Deleted?

Political Web pioneer Linda Muller e-mails her "Buchanan Brigades" the news that she was dismissed by the candidate's sister.

Published October 21, 1999 10:00AM (EDT)

It seems like just yesterday that longtime Pat Buchanan webmaster Linda Muller was excitedly updating her candidate's Web site, anticipating his jump next Monday to the Reform Party.

But not today. According to Muller, she has been fired.

In a poison-pen e-mail circulated on Wednesday, Muller accused campaign manager Bay Buchanan of summarily dismissing her from both the campaign and the American Cause, a conservative nonprofit group chaired by Pat Buchanan.

"For the last five years my whole life has been dedicated to Pat and our Cause," Muller wrote. "I still love Pat and I'll always love him.

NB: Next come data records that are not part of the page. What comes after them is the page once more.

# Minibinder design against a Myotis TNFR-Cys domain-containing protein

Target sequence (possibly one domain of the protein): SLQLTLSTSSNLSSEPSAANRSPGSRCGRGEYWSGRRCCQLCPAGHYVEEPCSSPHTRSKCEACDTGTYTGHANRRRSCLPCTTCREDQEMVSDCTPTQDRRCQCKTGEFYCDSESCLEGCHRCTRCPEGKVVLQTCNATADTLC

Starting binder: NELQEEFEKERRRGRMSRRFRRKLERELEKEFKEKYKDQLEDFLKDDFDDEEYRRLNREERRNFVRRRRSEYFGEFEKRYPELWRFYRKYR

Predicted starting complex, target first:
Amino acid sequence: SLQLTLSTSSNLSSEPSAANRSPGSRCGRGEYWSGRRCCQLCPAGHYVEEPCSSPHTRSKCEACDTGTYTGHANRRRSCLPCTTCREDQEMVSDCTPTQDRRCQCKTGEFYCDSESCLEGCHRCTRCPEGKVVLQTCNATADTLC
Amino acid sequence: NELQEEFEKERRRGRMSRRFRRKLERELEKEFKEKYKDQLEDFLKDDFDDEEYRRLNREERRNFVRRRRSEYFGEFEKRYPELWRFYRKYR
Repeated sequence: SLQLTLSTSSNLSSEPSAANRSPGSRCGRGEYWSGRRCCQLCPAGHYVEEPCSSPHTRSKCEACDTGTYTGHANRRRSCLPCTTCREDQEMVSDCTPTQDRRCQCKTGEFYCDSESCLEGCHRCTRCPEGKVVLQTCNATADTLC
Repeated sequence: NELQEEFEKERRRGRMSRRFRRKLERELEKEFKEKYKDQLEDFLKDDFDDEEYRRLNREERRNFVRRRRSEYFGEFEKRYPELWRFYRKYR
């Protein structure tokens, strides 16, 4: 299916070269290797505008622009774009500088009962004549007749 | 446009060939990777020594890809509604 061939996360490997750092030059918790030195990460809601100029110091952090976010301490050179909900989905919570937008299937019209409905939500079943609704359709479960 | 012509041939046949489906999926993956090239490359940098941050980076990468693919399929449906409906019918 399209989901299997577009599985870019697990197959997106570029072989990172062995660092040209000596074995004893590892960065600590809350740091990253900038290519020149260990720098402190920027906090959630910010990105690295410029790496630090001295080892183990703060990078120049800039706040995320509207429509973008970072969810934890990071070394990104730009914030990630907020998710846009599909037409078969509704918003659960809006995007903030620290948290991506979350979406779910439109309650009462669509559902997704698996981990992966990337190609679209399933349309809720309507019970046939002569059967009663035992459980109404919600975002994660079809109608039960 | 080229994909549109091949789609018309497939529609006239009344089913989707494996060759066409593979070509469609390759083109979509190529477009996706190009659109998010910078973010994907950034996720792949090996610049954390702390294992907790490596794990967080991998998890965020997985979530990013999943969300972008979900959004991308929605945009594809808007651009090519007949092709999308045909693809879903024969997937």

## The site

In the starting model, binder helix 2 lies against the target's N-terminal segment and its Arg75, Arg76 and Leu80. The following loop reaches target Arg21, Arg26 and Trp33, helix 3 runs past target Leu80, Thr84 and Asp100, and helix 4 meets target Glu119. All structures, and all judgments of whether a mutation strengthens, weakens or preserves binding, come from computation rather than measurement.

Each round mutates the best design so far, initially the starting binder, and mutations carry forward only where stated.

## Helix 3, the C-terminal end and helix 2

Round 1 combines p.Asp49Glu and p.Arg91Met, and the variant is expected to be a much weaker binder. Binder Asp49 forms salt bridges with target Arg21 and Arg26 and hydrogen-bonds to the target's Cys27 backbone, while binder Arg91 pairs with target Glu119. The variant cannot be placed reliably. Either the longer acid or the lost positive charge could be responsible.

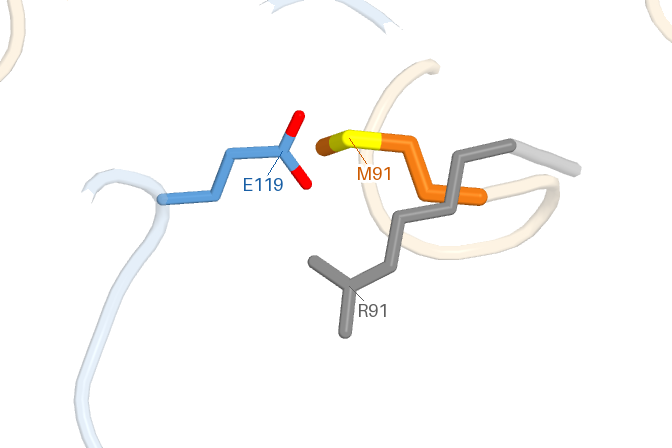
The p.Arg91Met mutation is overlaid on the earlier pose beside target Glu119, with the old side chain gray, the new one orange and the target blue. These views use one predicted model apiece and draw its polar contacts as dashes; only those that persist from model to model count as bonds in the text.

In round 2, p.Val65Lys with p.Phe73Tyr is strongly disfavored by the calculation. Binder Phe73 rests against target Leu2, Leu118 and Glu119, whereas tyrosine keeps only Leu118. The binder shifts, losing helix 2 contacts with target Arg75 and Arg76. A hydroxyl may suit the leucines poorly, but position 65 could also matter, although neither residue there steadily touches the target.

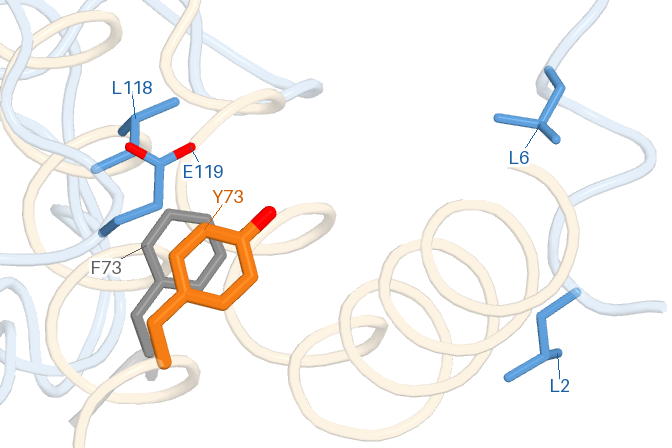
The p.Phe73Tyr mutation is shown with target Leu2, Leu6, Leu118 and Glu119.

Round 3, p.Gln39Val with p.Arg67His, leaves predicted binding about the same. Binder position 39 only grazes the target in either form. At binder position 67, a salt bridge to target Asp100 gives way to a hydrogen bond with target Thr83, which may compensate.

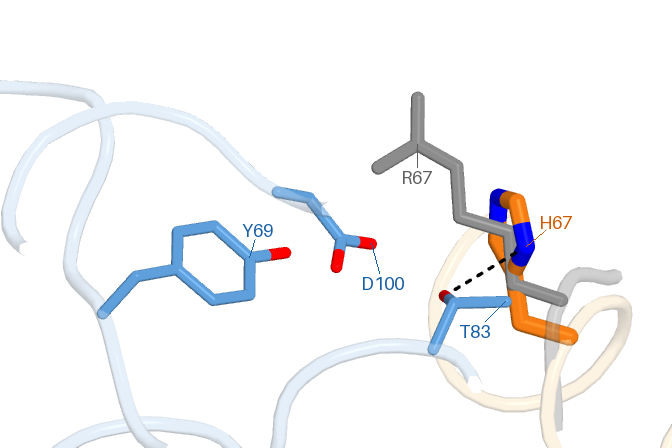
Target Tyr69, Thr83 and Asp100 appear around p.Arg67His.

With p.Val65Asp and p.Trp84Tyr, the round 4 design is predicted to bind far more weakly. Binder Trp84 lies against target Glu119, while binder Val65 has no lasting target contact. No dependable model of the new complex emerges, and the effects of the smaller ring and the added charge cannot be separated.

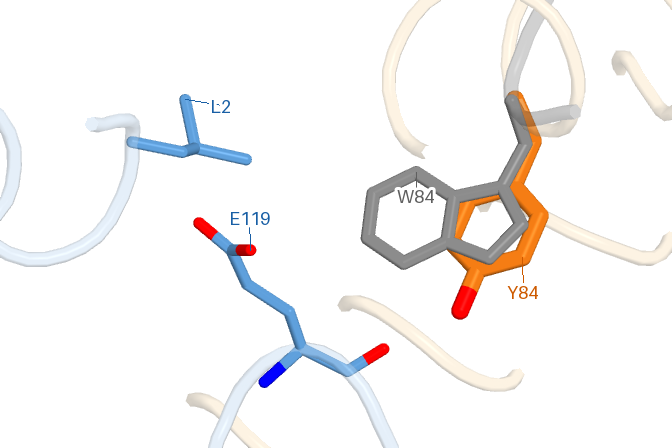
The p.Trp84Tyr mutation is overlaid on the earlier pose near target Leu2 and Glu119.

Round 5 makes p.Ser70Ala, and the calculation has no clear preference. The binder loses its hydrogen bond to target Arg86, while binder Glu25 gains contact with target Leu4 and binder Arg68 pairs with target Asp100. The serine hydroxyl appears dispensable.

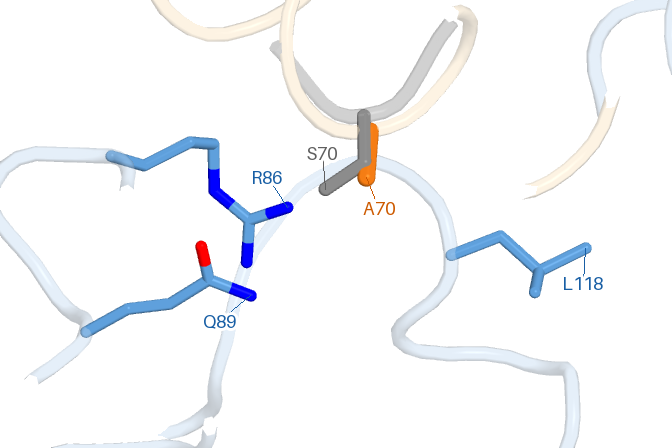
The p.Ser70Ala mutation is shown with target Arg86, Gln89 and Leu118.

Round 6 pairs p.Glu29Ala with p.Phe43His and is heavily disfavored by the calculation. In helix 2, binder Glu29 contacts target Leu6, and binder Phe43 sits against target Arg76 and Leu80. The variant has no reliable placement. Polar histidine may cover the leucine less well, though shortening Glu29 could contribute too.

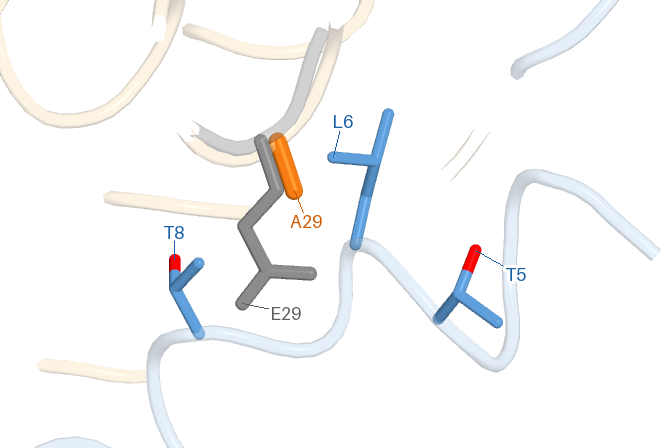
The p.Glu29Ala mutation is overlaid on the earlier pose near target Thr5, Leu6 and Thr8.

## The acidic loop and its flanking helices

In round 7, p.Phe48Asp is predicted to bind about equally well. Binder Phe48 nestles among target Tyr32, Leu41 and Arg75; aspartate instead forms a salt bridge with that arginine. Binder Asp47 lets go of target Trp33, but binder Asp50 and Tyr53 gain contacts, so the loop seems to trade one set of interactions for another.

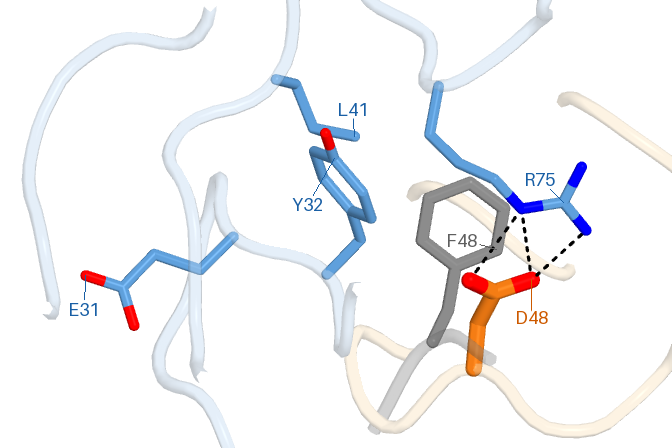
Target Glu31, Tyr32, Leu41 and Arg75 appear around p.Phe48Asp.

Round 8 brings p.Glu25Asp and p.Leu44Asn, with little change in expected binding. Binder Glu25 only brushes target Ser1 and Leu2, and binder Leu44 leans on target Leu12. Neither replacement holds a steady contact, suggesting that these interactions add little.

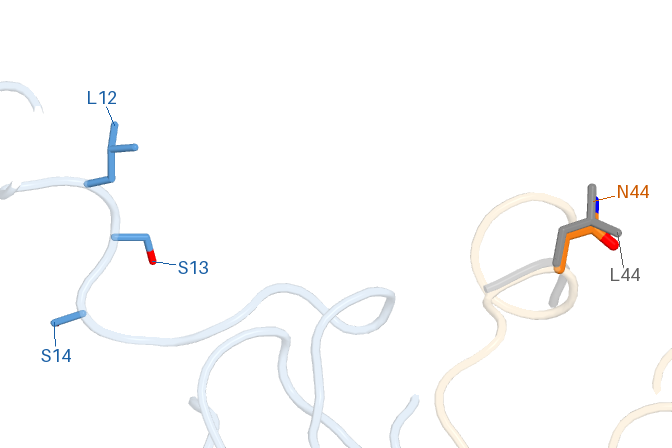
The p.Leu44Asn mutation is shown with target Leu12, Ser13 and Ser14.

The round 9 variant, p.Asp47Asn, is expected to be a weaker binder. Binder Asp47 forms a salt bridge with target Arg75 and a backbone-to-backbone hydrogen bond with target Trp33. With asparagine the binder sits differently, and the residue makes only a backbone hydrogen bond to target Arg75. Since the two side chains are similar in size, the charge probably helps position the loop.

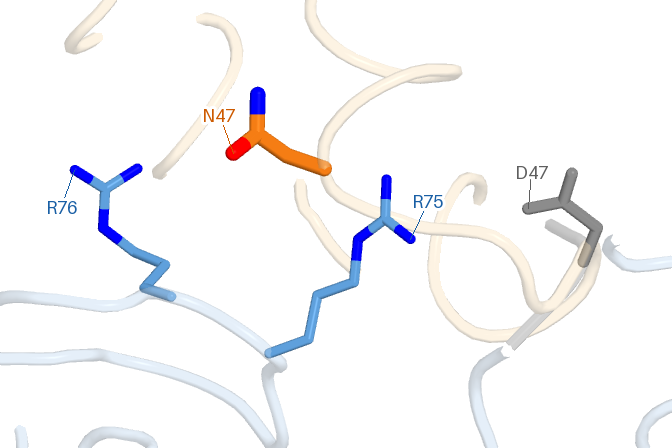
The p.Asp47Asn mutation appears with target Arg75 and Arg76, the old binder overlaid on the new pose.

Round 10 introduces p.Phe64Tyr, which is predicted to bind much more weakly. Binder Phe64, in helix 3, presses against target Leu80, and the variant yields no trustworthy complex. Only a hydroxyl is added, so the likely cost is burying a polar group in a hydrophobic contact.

I'm just so sorry that Bay feels I'm no longer needed."

Contacted by Salon News, the Buchanan campaign refused to comment on what it termed a "personnel matter."

According to Muller, Bay Buchanan has hired "a team of Web professionals" to take over Muller's responsibilities at the Web sites for both the campaign and the American Cause.

The campaign's quarterly Federal Election Commission report indicates that a firm called the Hathaway Group received more than $20,000 in the last quarter for computer consulting services, more than double Muller's salary during the same period.

Tim Hathaway, of the Hathaway Group, told Salon that while he remains under contract to the American Cause, his work for the campaign ended last month. Hathaway also disclosed that the new Buchanan webmaster is a former Hathaway Group employee, though he declined to name him.

Muller is considered one of the pioneers in the development of the political Web. Years before she became a Buchanan employee, Muller had designed unofficial Web sites devoted to Buchanan.

She also marshaled tens of thousands of supporters online for the "Buchanan Brigade," a grass-roots volunteer army assembled for the 1996 Buchanan presidential effort and reactivated for his campaign this year.

Muller also maintains her own personal site devoted to Buchanan. As of Thursday morning, Muller's site only served as a link to the official campaign Web site.

Muller's management of the Buchanan site has been controversial. In a recent review, Plugged-In Politics columnist David Haase said that, though he found it lacking technically, the site "screams energy and enthusiasm."

But that enthusiasm sometimes resulted in questionable judgment calls. In February 1995, the site's "Buchanan News Room" linked to a Media Bypass article that accused Hillary Rodham Clinton and the late Vince Foster of spying for the Mossad. The link was soon pulled, but not before the incident was covered on ABC's Nightline.

In another misstep just last month, Muller was ordered to pull down an article in which Bay Buchanan advised her brother to "bolt the GOP." This occurred at a time when sensitive negotiations were being conducted between Buchanan and the Republican Party.

Muller's departure is bound to shake the close-knit Buchanan Brigade family. At Free Republic, a conservative Web site and informal gathering place for the Brigadiers, several avowed Buchanan supporters have been debating the implications of Muller's dismissal. Muller said she plans to participate in that discussion herself, and has posted on the site both her original e-mail and a follow-up message she sent out Thursday morning.

"Now that I'm unemployed," Muller said in her second e-mail, "I'll have time to hang out!"


By Alicia Montgomery

Alicia Montgomery is an associate editor in Salon's Washington bureau.